↓

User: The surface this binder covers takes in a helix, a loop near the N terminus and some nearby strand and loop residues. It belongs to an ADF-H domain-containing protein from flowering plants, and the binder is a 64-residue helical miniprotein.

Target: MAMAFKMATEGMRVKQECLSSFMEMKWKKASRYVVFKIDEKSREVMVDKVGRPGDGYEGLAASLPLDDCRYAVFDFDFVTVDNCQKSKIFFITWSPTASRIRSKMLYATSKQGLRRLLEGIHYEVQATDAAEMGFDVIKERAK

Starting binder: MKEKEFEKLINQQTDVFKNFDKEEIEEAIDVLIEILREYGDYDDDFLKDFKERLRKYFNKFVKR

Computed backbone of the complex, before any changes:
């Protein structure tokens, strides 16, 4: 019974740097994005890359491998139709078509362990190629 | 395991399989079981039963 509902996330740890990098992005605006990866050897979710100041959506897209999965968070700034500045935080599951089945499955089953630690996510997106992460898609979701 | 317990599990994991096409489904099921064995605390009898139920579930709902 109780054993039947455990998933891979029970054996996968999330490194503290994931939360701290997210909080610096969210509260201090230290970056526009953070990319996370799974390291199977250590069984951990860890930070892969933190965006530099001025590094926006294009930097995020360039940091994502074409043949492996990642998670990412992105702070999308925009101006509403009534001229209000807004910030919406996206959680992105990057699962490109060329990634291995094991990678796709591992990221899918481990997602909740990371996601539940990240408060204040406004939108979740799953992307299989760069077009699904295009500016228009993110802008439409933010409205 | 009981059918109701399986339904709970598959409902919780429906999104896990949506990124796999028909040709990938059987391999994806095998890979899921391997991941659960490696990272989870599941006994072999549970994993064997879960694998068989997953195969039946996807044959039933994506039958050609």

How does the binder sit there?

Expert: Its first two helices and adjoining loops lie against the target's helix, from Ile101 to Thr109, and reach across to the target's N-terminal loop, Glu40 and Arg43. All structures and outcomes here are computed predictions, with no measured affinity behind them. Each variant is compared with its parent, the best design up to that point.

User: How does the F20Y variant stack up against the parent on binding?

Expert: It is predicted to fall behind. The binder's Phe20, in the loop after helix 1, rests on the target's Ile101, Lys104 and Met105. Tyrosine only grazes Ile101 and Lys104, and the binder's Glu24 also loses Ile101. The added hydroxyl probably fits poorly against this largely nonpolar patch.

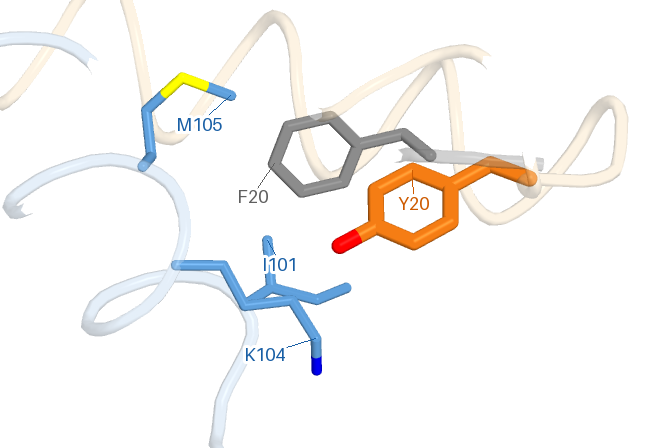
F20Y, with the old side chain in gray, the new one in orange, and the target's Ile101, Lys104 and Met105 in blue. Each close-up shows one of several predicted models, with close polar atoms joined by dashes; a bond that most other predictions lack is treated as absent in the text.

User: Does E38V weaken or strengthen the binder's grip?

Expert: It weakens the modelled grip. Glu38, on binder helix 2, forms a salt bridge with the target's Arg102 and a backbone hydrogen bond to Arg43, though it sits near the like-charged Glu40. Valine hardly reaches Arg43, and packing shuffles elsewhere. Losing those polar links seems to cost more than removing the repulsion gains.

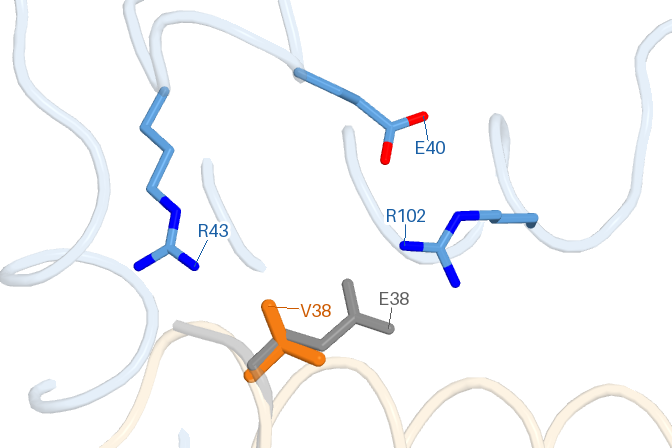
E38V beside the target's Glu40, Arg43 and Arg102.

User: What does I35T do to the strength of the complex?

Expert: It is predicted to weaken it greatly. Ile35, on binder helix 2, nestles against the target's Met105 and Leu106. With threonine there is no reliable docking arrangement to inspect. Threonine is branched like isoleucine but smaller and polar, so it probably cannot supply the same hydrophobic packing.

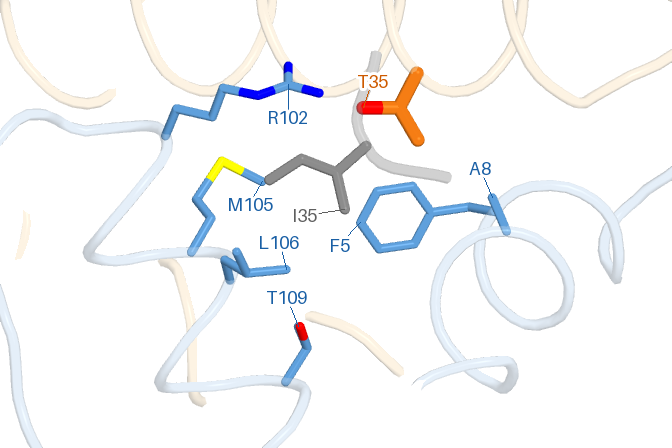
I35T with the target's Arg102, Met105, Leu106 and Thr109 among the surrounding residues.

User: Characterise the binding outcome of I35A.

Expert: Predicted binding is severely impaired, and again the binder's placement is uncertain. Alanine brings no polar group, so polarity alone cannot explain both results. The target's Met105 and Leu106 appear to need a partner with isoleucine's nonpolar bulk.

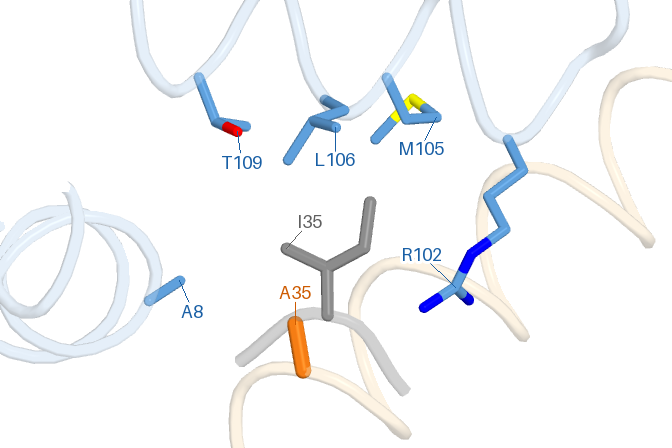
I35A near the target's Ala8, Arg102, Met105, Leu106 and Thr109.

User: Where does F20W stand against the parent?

↑

# Work request:
With the data above as the source, tally the lines that include the string "grip", and give that figure alone.

# Exercise output:
2